Competition-based Adaptive ReLU for Deep Neural Networks (2407.19441v1)

Abstract: Activation functions introduce nonlinearity into deep neural networks. Most popular activation functions allow positive values to pass through while blocking or suppressing negative values. From the idea that positive values and negative values are equally important, and they must compete for activation, we proposed a new Competition-based Adaptive ReLU (CAReLU). CAReLU scales the input values based on the competition results between positive values and negative values. It defines two parameters to adjust the scaling strategy and can be trained uniformly with other network parameters. We verify the effectiveness of CAReLU on image classification, super-resolution, and natural language processing tasks. In the experiment, our method performs better than other widely used activation functions. In the case of replacing ReLU in ResNet-18 with our proposed activation function, it improves the classification accuracy on the CIFAR-100 dataset.
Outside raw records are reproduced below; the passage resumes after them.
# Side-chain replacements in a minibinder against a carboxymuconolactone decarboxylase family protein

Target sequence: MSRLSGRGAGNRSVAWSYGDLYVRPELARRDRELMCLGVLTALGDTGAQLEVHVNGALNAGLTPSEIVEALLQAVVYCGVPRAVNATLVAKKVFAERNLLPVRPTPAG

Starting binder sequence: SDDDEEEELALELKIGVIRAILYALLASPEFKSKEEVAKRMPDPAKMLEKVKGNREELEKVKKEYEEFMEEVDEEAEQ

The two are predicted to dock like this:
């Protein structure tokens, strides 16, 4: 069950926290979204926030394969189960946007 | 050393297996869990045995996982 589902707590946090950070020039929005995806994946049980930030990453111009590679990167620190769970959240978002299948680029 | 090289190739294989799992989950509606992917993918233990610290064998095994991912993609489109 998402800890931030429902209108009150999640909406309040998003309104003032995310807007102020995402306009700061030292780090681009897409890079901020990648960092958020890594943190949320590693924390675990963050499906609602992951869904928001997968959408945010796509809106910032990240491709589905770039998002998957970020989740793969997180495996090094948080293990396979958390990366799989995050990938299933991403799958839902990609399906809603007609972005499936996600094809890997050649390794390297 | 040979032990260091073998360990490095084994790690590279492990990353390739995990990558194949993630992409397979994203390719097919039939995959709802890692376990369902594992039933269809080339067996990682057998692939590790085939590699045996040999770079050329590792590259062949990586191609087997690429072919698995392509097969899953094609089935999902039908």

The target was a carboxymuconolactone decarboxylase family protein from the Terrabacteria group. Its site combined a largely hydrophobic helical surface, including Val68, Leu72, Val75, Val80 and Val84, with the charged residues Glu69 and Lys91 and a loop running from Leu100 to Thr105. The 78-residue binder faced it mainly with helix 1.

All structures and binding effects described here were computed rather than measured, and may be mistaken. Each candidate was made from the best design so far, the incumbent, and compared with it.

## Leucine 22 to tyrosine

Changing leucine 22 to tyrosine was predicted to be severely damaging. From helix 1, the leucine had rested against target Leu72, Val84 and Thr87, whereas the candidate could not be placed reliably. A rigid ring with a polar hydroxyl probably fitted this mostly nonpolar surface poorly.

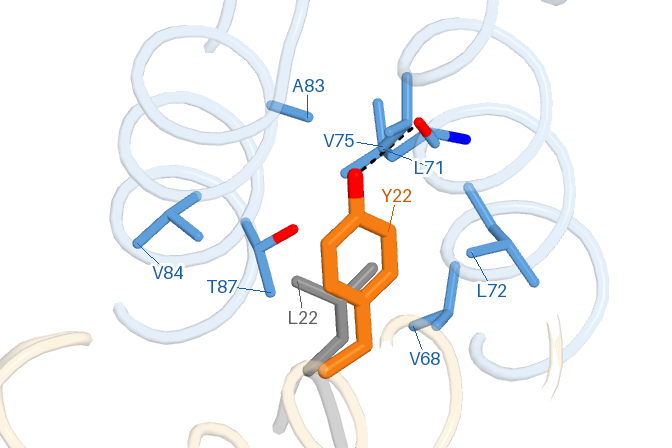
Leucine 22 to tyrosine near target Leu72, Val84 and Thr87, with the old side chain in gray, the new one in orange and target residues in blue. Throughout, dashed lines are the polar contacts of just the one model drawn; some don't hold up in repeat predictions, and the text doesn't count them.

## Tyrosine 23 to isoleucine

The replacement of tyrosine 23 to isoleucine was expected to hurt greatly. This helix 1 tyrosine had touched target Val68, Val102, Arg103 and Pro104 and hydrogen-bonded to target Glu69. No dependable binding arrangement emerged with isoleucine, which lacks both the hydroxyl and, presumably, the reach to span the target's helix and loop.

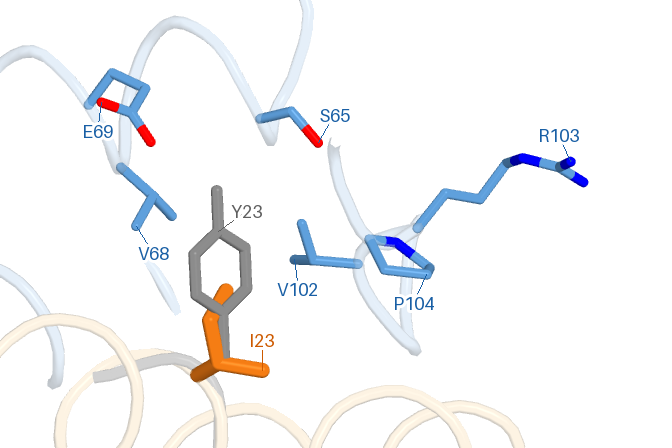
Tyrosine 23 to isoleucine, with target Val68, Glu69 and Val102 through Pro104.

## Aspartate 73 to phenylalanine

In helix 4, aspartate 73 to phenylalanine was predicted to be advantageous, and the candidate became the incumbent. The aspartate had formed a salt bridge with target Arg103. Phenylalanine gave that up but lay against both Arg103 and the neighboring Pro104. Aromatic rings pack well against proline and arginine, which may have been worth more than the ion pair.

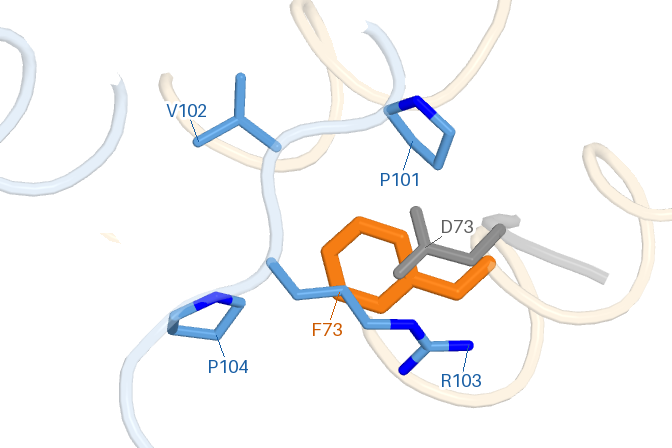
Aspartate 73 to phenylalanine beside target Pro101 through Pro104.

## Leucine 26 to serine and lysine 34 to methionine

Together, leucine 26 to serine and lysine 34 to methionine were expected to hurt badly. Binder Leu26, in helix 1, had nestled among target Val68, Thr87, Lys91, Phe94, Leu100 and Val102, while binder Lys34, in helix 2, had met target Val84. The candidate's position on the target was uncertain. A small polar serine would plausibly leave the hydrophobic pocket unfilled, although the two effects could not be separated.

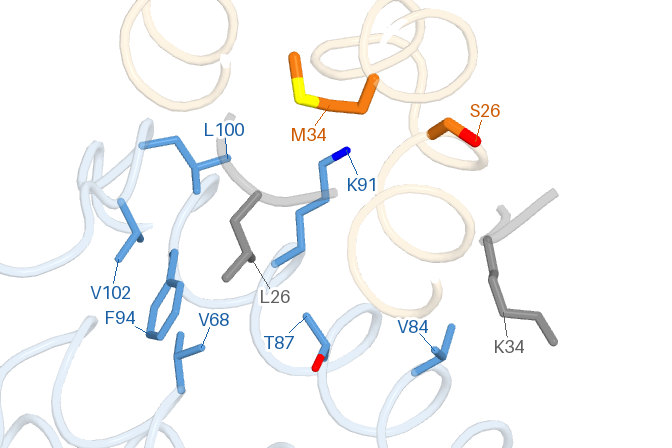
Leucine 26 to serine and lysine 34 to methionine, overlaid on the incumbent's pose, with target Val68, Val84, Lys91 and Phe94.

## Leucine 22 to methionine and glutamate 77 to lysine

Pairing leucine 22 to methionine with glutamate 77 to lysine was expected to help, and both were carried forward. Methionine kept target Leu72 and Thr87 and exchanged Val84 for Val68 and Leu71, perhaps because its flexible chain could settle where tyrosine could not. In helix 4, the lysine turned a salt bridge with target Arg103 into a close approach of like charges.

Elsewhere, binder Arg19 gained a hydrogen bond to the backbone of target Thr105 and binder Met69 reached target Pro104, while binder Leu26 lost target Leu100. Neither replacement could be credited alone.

The effectiveness and the new perspective on the utilization of competition results between positive values and negative values make CAReLU a promising activation function.

• The paper introduces CAReLU, a novel activation function that adaptively balances positive and negative inputs through a competition-based scaling mechanism.
• It employs diverse indicators, including energy-based metrics, to optimize parameter tuning, resulting in improved classification accuracy and higher PSNR in image super-resolution.
• Empirical evaluations on standard datasets like CIFAR-100 and BSD300 demonstrate CAReLU's practical efficacy and potential for enhancing deep neural network performance.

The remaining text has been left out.